### Action item
Take every line from the records below that includes the word "surface".

### Extracted entries
◇ ◇ ◇
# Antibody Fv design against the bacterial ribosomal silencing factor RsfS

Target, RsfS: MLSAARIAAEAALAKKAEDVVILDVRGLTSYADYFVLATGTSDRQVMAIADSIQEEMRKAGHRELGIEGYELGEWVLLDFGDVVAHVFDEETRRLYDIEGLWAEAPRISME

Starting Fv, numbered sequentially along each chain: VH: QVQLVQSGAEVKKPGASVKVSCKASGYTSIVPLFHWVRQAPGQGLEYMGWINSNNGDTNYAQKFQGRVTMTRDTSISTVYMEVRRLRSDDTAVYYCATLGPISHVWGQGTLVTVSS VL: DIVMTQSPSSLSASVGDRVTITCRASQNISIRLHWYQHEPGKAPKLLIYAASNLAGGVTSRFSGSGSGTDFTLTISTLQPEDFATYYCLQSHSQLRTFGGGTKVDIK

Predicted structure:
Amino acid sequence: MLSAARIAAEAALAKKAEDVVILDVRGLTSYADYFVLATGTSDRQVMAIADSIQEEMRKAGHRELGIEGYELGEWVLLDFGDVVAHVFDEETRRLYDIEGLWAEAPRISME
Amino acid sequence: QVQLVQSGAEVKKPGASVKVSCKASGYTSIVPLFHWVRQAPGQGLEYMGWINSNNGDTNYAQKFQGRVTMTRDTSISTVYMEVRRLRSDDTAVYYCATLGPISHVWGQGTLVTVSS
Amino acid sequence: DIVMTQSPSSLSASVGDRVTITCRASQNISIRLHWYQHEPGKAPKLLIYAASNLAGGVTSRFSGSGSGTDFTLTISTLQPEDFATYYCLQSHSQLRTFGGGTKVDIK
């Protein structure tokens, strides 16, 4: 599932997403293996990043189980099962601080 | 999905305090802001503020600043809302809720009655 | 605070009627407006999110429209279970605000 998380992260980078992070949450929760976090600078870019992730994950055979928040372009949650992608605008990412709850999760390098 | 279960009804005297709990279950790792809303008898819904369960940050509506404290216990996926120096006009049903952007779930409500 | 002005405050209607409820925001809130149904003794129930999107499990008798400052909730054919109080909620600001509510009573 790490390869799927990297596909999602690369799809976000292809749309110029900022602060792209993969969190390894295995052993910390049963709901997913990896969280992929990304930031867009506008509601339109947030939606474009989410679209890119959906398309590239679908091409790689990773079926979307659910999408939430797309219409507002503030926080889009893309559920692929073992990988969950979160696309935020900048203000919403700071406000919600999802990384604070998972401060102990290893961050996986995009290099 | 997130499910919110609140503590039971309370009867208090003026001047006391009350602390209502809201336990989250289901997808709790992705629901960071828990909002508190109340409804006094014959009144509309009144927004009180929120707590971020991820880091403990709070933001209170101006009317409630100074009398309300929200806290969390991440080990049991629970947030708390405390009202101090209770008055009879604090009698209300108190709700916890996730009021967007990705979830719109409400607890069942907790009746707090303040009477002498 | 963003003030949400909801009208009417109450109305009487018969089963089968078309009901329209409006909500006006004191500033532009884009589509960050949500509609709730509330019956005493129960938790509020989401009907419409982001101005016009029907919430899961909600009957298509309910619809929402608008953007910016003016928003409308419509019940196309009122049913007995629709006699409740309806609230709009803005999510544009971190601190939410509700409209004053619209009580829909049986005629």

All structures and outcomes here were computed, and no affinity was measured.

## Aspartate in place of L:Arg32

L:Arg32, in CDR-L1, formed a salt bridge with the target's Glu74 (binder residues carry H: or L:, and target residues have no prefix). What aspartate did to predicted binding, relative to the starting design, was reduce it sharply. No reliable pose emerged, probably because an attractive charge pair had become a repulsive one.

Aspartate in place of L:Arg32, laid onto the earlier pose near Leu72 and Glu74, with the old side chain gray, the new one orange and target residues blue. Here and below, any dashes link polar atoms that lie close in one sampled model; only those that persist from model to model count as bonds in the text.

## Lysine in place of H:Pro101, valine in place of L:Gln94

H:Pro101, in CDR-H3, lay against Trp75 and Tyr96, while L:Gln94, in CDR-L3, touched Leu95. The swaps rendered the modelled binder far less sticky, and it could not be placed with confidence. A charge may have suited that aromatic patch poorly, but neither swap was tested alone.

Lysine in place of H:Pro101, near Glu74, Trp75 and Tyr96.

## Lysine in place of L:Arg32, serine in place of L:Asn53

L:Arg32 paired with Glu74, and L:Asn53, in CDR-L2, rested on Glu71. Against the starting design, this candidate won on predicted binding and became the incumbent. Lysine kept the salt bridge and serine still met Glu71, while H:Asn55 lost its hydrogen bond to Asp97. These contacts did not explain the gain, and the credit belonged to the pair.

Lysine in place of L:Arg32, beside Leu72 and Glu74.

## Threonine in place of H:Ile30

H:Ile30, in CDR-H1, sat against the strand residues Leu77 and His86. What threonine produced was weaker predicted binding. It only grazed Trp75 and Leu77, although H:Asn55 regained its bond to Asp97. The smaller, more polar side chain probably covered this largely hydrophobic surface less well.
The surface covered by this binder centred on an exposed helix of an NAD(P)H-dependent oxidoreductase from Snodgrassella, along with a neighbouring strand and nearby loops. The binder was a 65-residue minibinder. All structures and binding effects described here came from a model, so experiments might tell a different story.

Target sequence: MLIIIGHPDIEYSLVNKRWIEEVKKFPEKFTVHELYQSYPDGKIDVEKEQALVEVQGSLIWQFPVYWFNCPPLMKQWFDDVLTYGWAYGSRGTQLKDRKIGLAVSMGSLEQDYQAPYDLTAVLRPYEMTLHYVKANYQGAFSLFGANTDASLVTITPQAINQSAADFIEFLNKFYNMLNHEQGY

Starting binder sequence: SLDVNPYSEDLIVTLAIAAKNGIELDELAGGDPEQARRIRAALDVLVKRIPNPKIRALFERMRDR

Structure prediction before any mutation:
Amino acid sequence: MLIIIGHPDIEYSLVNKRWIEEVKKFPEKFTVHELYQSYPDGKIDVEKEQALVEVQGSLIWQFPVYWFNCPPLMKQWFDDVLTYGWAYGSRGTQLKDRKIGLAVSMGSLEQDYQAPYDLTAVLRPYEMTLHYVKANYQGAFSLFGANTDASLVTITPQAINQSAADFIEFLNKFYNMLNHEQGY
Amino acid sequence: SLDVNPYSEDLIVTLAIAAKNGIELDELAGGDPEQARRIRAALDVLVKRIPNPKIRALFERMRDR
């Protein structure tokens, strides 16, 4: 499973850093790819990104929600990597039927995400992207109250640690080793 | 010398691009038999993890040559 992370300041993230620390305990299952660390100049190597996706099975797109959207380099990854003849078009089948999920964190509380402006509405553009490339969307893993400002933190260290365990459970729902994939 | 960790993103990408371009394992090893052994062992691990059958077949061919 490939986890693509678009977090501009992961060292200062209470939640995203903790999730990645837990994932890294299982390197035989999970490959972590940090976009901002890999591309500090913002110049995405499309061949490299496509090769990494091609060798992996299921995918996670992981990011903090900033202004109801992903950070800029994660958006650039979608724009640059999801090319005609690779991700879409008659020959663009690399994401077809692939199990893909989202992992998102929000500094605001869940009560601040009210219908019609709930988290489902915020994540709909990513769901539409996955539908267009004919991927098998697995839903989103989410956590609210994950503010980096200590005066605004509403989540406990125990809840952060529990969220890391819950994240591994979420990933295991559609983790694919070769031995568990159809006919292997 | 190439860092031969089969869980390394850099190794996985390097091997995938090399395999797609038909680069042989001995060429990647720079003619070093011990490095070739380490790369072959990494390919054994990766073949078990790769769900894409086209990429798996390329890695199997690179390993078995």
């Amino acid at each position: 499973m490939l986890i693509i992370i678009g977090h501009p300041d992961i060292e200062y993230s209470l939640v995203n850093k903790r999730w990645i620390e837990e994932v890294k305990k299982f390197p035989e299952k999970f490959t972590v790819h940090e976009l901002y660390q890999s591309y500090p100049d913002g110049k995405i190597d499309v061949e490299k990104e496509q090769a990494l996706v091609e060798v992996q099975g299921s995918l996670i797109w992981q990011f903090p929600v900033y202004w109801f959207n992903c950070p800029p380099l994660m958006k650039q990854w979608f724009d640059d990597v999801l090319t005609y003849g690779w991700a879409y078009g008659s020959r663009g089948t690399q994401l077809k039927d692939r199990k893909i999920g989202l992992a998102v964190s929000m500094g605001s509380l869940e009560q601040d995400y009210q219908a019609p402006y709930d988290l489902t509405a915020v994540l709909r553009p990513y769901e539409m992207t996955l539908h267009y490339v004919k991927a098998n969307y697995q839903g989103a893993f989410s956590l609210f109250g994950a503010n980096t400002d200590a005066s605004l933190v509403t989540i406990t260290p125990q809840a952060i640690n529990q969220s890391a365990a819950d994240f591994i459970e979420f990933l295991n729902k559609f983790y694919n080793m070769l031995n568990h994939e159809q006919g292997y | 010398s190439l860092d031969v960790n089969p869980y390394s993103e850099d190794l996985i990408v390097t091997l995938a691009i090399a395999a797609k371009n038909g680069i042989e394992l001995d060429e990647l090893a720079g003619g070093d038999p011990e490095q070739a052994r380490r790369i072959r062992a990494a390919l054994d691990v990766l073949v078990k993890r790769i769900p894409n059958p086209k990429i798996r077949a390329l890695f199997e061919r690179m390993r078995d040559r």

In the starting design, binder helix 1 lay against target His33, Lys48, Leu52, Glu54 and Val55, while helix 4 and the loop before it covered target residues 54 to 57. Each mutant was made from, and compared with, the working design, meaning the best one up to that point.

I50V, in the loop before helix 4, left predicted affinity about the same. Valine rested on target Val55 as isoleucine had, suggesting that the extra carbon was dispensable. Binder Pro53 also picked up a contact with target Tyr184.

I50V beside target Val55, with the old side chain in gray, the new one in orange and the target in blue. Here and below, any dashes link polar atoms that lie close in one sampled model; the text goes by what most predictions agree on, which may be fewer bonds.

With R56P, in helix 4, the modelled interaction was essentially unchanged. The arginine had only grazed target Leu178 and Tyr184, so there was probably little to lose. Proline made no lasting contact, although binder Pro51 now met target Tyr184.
◇ ◇ ◇
### Response to the task
H:Ile30, in CDR-H1, sat against the strand residues Leu77 and His86. What threonine produced was weaker predicted binding. It only grazed Trp75 and Leu77, although H:Asn55 regained its bond to Asp97. The smaller, more polar side chain probably covered this largely hydrophobic surface less well.
The surface covered by this binder centred on an exposed helix of an NAD(P)H-dependent oxidoreductase from Snodgrassella, along with a neighbouring strand and nearby loops. The binder was a 65-residue minibinder. All structures and binding effects described here came from a model, so experiments might tell a different story.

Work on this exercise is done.